All a Matter of Perspective

Life offers us many simple pleasures. Some are classically considered, like the sound of rain on the roof or a well-brewed cup of tea, but others are a little more unique to the digital age, like being able to trek into the wild country of random movies. Though not every movie is worth writing home about (or finishing), there can be some unexpected treasures.

It’s been a while since I’ve seen a movie that really stirred my imagination—not just something whimsical, but something that pulls on your sleeve and asks you to stop and think about it for more than a few minutes. More common are the ones that unwind for a few dragging minutes before you turn to your companion and realize that they were, at that very moment, about to turn to you and ask if there’s something, anything else to watch. While those are better than the ones that send you scrambling, falling off the couch to find the remote to turn it off, they’re still quite a disappointment. So my hopes were not high when I started watching Patema Inverted directed by Yasuhiro Yoshiura. My sister and I had tried one Japanese animation movie first that evening with no success (it was the third installment of a story that was a video game and then a short television series first—no way to have known). I had seen a preview for Patema Inverted a few weeks before, and when we saw it on the shelf at our local movie rental store, we figured we’d give it a shot.

I expected it to be bizarre, but this isn’t typically a drawback for me. The story centers on two main characters from very different worlds. Patema is a girl who lives in an urban maze of subterranean buildings and tunnels, relics of an old world. She and a few other brave explorers suit up in heavy gear each day to search the ruins in hopes of finding food and other supplies for their community. Age, a boy who lives on the surface, spends his days in colorless classrooms where the students are taught to be orderly, to not ask questions, and to not look at the sky. A catastrophe caused by what would have been an enormous scientific breakthrough shifted the world’s gravity, causing half of the people, houses, and everything else to fall into the sky. These people, deemed “sinners” by those left behind, were abandoned to their fate.

Though he has been taught to never look up, Age is doing just that when Patema tumbles down a deep chasm and saves herself from falling into the great abyss of the sky by grabbing on to a fence. Age saves her by pulling her down and holding on. Not only are their worlds separated by culture and location, but by opposite gravities as well. While Age is what we would consider upright, Patema is upside-down. While Patema and Age navigate his world together and avoid those who want to destroy her, they start to define the vague shapes of history and discover the truth of what really happened that split their world so radically.


            Stylistically, the movie is lovely. Sweeping panoramas of starry skies and cloud-brushed afternoons are commonplace, and the ways that the film explores what the world would look like upside down are clever and sometimes mind-boggling. One of the most charming moments shows Patema peering down from the top of a doorway into the sky swirling below her. The story takes the concept of perspective and creates a narrative that is fundamentally based on it. It visibly changes how a person sees the world and offers a relationship where the boy must literally choose to not let go of the girl. While the premise seems simple—everything looks different from someone else’s perspective—the movie is anything but simple. Each character’s understanding of the world and their personal motivations are linked to how they see the world, and when they meet someone who sees it differently, then they must make some decisions about what they believe is true. I won’t give away the twists, but I will say that after the end credits started to roll, I had to pull out a piece of paper to do a bit of diagramming. Even the audience’s “perspective” is challenged by the ending.

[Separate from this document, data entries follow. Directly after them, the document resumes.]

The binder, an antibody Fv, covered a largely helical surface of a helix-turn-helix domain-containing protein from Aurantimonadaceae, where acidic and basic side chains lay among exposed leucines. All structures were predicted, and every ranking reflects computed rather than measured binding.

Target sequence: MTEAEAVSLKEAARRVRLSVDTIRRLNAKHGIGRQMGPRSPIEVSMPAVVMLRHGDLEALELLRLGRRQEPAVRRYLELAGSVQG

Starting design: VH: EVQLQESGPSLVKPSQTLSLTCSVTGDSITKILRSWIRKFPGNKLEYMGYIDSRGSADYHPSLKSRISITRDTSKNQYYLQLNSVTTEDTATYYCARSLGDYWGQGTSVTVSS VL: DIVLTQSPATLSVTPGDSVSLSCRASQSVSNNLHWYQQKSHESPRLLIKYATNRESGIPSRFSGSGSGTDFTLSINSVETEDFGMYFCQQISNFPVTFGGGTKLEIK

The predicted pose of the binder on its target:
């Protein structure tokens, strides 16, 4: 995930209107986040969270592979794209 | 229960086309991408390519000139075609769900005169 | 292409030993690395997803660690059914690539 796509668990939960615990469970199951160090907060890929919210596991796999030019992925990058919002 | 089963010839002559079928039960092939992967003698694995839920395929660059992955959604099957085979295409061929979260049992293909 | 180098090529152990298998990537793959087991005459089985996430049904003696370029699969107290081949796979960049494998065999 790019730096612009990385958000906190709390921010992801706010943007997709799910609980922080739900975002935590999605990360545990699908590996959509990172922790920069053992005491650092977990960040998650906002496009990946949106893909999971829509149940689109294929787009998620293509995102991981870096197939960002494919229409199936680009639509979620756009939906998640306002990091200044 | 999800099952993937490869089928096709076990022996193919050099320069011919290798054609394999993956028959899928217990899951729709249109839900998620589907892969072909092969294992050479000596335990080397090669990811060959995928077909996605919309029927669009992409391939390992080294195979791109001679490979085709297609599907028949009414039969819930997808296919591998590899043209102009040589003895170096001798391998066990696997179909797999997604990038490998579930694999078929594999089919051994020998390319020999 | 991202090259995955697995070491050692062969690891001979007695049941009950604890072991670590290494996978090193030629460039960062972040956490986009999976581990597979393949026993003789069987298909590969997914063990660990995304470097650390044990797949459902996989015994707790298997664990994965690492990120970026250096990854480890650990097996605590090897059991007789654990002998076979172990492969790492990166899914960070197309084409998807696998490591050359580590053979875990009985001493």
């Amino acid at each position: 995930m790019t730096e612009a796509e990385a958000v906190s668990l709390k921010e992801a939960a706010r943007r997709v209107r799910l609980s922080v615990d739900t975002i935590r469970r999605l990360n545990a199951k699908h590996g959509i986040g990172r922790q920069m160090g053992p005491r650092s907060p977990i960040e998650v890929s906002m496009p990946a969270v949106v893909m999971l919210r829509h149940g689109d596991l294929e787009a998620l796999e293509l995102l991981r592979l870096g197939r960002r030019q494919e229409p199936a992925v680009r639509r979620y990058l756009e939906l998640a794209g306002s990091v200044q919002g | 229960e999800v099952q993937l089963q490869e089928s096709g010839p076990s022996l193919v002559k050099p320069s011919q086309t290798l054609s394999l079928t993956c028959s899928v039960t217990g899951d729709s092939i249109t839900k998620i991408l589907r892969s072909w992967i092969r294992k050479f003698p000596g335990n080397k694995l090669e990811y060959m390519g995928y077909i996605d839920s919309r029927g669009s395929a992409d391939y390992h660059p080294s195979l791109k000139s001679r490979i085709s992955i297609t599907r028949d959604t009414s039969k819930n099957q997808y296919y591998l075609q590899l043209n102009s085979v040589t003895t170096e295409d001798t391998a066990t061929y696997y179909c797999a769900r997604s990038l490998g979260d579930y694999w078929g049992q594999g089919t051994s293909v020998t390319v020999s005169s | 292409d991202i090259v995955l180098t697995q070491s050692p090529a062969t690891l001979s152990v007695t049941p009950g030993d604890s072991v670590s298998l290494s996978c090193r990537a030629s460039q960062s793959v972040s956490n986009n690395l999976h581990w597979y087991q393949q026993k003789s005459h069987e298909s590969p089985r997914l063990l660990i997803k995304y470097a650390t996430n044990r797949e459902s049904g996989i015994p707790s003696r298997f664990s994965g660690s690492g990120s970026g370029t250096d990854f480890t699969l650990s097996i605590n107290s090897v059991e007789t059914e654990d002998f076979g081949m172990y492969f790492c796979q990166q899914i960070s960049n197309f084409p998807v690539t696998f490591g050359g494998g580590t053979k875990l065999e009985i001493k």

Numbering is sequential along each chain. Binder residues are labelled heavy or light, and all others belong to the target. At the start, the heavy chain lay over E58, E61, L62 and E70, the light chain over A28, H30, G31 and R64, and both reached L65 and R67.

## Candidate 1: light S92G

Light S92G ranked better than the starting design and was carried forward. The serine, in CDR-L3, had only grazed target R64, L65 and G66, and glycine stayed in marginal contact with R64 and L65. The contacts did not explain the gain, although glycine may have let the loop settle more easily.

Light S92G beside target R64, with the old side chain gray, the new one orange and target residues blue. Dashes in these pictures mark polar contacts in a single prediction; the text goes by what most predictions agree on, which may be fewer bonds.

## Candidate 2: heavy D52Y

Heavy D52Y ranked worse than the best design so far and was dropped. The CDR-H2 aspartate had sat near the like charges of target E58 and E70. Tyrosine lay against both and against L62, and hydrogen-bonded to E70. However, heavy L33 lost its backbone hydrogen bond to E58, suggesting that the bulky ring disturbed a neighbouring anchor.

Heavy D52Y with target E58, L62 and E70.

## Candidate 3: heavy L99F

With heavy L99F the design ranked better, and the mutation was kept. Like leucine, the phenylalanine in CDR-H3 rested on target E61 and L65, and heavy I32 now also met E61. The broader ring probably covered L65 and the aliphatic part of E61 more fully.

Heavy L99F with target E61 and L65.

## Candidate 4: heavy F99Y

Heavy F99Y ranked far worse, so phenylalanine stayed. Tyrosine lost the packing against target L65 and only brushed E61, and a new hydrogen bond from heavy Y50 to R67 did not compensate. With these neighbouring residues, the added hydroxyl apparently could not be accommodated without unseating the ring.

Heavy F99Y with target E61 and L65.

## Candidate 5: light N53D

            Patema Inverted is a beautifully produced animated film, and it utilizes the medium to create a story that is thoughtful and quietly profound without losing a sense of lightness. When I first heard the concept, I did wonder, How can they really do a whole movie with the main characters flipped like that? It must have certainly been a challenge for the writers, but it created an intriguing bit of storytelling and artistic arrangements.


If you’re like me and willing to give a random movie a try, do try this one. I found it to be a treasure. If nothing else, it reminded me that there are still good stories being told everywhere!